One in 10 children in study allergic to milk, eggs, or peanuts

Young inner-city children, who are already known to have a higher-than-usual risk of asthma and environmental allergies, also appear to suffer disproportionately from food allergies, according to results of a study led by scientists at the Johns Hopkins Children's Center.

The multi-center study, described online Aug. 13 in the Journal of Allergy and Clinical Immunology, found that at least one in 10 children from four large U.S. cities has a food allergy. The true number may be even higher, researchers say, because the study used highly stringent criteria and counted only the three most common food allergies—milk, eggs, or peanuts

"Our findings are a wake-up call, signaling an urgent need to unravel the causes, contributors, and mechanisms that drive the high prevalence of food allergies among an already vulnerable group known for its high risk of asthma and environmental allergies," says senior investigator Robert Wood, director of pediatric allergy and immunology at Johns Hopkins.

Nearly 3 percent of adults and 6 percent of young children in the United States have one or more food allergies, according to the most recent estimates from the National Institutes of Health. Wood notes that food allergies among children have been on a steady rise over the past 20 years, and the new study largely affirms that trend but also points to a subgroup of children who may have higher-than-average allergy risk.
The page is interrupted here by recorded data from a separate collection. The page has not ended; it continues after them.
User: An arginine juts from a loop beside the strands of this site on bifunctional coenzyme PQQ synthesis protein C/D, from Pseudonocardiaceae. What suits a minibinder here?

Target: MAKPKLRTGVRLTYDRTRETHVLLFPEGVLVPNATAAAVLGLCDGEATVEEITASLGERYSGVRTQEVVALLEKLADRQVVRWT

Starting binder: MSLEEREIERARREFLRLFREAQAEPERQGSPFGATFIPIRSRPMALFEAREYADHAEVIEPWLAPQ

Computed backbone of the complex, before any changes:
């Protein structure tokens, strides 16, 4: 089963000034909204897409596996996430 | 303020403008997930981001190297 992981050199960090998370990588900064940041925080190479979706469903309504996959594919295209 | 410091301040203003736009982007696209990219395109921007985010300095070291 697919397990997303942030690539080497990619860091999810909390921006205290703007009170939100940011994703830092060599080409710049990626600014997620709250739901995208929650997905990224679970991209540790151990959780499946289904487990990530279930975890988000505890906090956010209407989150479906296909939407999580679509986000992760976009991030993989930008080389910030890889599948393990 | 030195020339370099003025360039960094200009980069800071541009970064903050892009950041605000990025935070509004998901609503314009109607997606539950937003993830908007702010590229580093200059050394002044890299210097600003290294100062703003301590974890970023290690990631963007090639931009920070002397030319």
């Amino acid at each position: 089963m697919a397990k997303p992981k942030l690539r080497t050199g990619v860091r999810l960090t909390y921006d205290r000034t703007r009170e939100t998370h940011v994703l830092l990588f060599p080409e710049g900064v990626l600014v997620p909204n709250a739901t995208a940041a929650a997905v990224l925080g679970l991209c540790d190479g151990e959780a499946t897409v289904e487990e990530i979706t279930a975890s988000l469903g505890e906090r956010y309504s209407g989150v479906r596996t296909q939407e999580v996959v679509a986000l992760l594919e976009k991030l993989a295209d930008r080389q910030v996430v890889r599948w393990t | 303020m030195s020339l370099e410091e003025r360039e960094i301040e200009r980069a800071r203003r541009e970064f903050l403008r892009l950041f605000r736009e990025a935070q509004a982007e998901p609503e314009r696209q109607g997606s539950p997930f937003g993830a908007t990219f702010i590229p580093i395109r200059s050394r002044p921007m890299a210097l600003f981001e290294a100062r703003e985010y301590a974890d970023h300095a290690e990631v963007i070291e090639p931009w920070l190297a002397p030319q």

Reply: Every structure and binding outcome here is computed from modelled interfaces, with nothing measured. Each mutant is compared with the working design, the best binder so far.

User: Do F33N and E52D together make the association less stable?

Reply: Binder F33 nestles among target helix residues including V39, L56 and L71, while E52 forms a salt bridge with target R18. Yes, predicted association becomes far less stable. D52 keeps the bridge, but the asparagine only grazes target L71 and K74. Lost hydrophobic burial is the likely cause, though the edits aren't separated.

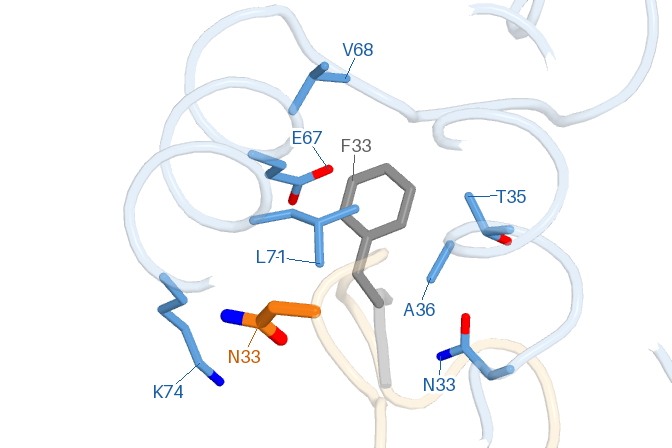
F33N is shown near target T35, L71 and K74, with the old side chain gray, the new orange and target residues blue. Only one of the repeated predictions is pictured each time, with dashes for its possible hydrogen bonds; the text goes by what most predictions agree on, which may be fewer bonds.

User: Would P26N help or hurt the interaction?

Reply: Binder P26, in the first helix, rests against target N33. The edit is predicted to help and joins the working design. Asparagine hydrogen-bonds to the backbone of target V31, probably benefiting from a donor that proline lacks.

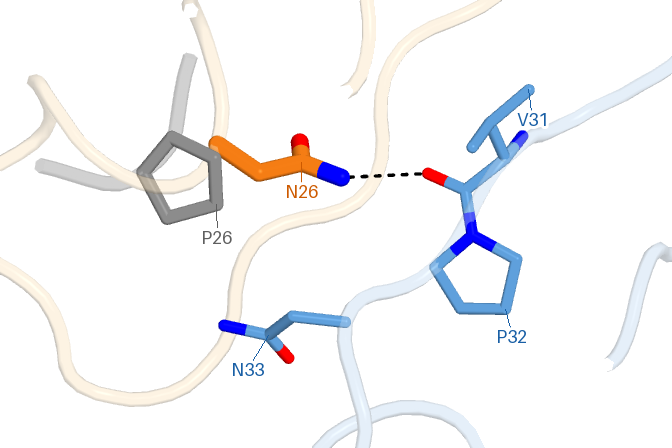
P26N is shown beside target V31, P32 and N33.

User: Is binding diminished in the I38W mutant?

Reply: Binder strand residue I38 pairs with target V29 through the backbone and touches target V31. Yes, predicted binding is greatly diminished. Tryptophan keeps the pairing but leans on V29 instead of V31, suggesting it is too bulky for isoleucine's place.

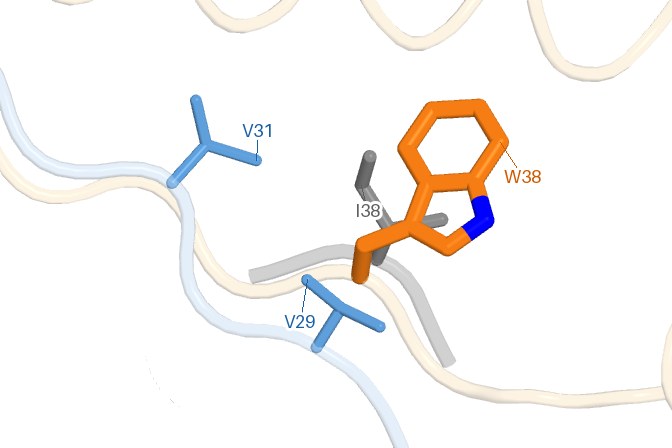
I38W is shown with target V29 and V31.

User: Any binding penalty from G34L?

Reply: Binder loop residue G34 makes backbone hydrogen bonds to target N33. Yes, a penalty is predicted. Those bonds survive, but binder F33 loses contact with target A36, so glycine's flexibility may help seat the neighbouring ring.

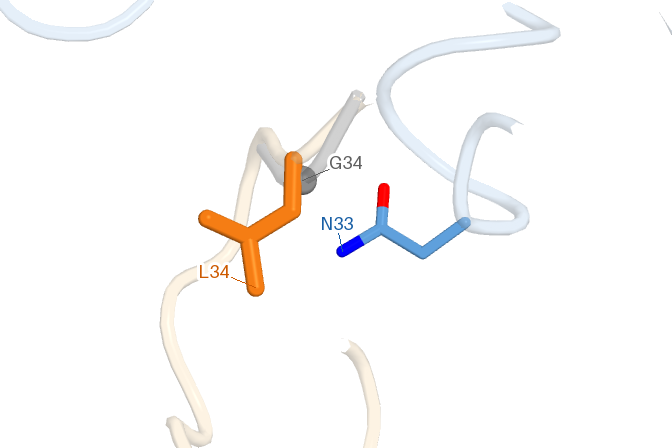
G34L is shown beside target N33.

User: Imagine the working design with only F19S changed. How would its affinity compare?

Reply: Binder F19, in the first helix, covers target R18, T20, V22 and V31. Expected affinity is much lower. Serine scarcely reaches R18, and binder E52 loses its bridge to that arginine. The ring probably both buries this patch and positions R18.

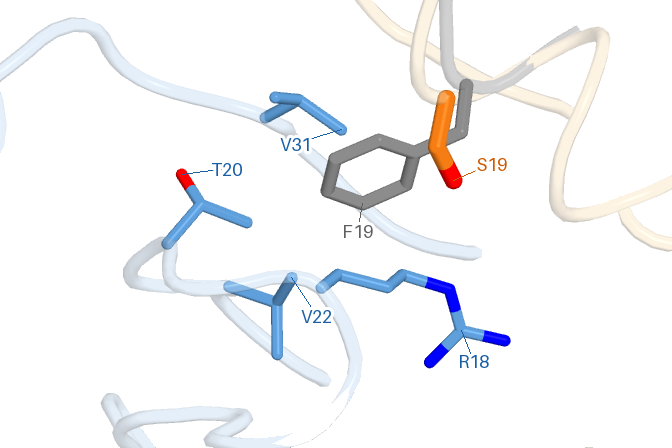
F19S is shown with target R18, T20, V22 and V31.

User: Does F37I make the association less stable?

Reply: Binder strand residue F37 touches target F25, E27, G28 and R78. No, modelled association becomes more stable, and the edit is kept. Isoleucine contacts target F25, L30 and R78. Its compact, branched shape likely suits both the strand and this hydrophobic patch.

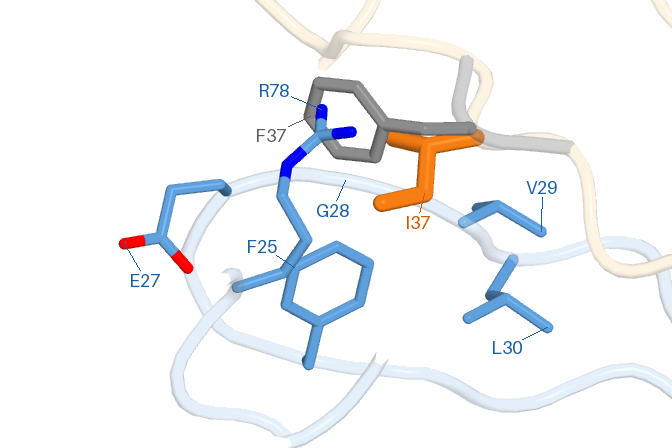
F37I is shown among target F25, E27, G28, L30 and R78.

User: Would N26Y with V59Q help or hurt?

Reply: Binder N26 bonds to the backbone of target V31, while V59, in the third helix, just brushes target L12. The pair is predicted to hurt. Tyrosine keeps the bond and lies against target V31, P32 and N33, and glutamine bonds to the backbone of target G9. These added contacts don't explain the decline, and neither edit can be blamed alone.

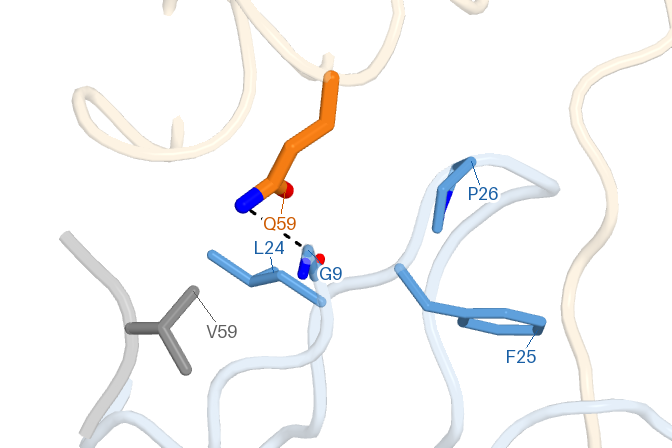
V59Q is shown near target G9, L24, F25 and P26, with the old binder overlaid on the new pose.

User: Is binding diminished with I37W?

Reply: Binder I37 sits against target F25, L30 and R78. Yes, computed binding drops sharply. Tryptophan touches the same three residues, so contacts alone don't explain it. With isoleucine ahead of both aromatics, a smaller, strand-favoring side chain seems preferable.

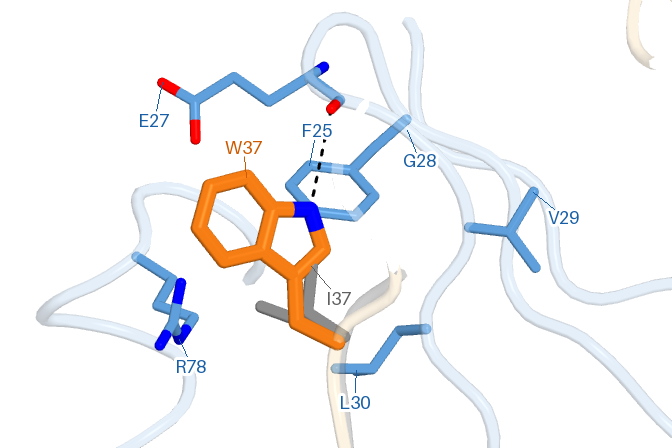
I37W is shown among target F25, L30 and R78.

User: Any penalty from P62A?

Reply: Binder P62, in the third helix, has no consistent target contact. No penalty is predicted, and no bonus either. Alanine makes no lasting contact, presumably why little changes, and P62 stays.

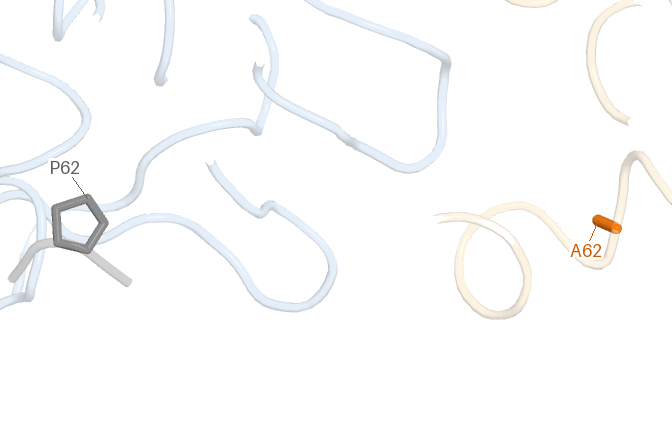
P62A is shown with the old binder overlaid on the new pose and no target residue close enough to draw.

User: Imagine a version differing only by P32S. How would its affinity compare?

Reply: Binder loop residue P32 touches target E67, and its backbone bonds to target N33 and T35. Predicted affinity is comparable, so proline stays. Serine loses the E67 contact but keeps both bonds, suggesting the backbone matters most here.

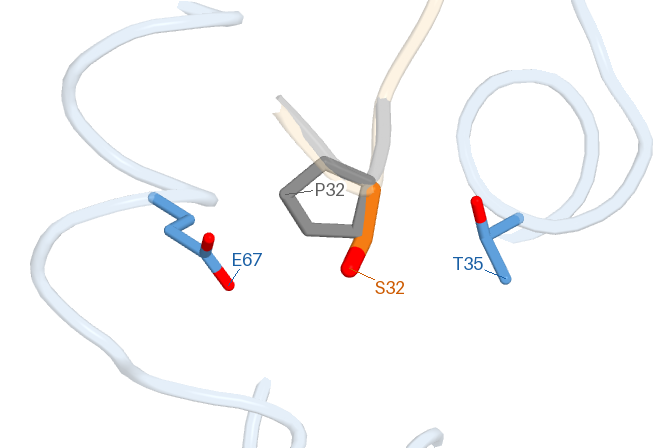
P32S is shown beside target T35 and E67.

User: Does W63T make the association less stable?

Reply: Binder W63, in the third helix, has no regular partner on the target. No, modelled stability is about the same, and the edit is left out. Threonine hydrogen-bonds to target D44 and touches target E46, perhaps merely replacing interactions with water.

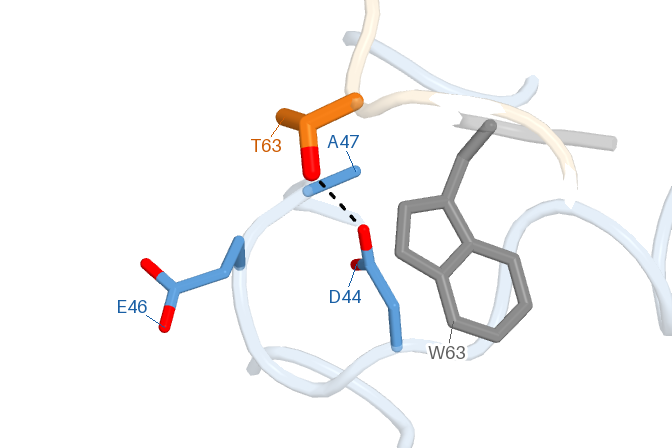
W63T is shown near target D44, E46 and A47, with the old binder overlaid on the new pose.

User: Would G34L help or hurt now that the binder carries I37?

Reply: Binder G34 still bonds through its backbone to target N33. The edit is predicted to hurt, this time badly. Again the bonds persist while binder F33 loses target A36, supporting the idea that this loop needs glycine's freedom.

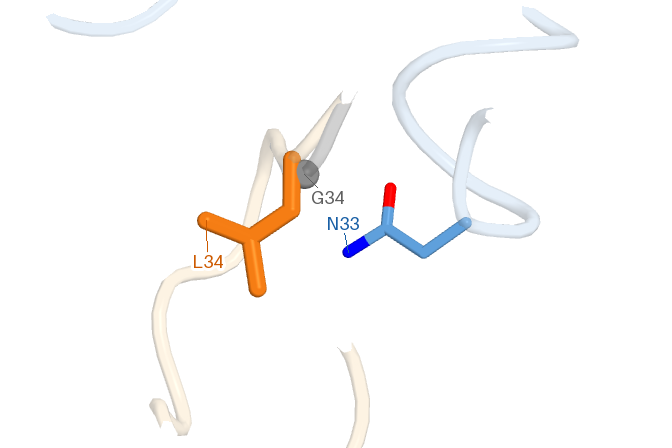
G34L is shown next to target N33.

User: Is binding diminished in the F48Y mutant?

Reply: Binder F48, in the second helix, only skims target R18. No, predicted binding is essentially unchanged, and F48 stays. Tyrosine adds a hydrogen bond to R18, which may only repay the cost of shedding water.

For the study, the researchers followed 516 inner-city children living in Baltimore, Boston, New York City, or St. Louis from birth through age 5. Each year of the study, the investigators measured each child's exposure to household allergens, conducted physical exams, tracked the children's diets and reviewed their health histories. The team also analyzed blood samples at 1, 2, 3 and 5 years of age to measure the presence of food-specific antibodies—immune chemicals released by the body that indicate a food allergy—to milk, eggs, and peanuts.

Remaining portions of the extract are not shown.